Dataset entries:
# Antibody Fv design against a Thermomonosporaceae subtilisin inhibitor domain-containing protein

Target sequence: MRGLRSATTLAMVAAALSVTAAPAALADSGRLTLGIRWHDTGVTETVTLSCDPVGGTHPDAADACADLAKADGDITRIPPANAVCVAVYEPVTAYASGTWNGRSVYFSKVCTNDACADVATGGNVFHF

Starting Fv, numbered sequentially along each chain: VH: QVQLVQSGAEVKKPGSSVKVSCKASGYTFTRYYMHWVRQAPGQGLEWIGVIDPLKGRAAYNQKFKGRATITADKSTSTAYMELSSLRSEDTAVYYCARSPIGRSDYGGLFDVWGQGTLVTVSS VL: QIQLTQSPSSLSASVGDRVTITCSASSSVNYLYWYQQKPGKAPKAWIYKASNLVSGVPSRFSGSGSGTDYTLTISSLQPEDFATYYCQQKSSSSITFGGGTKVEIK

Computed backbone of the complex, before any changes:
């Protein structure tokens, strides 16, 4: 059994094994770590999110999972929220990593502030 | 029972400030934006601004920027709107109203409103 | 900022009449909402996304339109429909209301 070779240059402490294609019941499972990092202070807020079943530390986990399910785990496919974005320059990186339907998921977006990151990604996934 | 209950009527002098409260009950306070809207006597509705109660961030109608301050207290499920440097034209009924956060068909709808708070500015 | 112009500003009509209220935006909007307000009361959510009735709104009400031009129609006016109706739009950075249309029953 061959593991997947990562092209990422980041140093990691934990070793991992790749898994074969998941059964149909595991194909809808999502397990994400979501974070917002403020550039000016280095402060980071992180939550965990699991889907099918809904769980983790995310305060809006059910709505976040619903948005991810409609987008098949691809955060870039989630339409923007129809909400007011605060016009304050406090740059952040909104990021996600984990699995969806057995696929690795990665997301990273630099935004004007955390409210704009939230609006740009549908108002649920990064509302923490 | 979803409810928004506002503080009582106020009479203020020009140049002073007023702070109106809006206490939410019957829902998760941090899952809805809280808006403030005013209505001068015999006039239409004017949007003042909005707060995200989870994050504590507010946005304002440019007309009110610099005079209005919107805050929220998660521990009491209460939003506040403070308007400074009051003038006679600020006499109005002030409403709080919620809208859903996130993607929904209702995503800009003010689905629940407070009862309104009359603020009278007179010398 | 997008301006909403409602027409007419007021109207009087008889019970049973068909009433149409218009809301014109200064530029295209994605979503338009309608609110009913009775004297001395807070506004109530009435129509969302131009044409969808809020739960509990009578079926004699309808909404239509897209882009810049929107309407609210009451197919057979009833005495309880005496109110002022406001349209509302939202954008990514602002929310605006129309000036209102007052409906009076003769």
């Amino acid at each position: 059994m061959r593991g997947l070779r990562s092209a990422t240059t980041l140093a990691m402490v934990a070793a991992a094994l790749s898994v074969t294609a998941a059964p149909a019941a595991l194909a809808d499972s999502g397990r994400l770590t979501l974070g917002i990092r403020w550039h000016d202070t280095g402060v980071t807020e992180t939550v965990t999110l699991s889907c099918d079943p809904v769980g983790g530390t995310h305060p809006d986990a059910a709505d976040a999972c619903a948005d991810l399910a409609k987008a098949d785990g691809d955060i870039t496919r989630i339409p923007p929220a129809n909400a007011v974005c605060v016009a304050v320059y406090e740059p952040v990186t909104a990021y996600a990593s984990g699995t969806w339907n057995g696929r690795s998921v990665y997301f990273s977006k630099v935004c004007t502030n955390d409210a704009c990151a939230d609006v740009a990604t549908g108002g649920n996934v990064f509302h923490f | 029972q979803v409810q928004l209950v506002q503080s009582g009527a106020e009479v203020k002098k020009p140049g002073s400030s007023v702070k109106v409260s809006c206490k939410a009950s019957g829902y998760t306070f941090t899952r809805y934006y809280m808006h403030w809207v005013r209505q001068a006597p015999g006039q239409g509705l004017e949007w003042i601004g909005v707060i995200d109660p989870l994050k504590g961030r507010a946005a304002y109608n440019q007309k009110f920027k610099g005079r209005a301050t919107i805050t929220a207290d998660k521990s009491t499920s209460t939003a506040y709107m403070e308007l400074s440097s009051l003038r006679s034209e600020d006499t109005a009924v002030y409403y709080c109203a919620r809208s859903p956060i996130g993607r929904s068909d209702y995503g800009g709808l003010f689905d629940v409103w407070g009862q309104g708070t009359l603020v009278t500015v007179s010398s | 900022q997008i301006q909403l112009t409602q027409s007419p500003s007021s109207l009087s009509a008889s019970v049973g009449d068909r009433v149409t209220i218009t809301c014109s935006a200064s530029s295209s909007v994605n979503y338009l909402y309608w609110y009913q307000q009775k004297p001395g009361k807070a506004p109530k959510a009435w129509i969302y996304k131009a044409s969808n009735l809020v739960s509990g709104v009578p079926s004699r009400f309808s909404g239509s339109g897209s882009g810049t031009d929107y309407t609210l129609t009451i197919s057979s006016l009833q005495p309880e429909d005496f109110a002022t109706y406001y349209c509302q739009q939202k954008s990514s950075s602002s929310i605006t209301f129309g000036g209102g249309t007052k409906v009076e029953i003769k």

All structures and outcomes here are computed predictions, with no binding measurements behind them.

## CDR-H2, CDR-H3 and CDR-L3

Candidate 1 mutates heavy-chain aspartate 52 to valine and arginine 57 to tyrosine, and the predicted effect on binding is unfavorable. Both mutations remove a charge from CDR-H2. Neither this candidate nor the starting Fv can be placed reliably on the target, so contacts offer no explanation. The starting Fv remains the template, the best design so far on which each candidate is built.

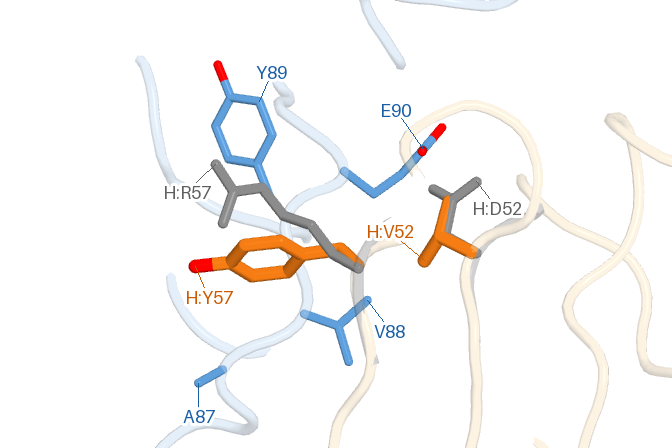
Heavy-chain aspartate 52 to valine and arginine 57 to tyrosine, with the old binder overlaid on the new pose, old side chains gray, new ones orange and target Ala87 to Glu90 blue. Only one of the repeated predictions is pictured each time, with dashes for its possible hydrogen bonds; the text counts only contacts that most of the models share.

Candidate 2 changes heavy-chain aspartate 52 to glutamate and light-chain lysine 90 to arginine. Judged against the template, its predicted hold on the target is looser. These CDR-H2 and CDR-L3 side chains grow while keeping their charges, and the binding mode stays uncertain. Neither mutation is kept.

**PROMPT**: Copy exactly, and only, the lines running from the one containing "Candidate 1 mutates" through the final line of the data, and omit the pictures.

**SOLUTION TO THIS PROBLEM**:
Candidate 1 mutates heavy-chain aspartate 52 to valine and arginine 57 to tyrosine, and the predicted effect on binding is unfavorable. Both mutations remove a charge from CDR-H2. Neither this candidate nor the starting Fv can be placed reliably on the target, so contacts offer no explanation. The starting Fv remains the template, the best design so far on which each candidate is built.

Heavy-chain aspartate 52 to valine and arginine 57 to tyrosine, with the old binder overlaid on the new pose, old side chains gray, new ones orange and target Ala87 to Glu90 blue. Only one of the repeated predictions is pictured each time, with dashes for its possible hydrogen bonds; the text counts only contacts that most of the models share.

Candidate 2 changes heavy-chain aspartate 52 to glutamate and light-chain lysine 90 to arginine. Judged against the template, its predicted hold on the target is looser. These CDR-H2 and CDR-L3 side chains grow while keeping their charges, and the binding mode stays uncertain. Neither mutation is kept.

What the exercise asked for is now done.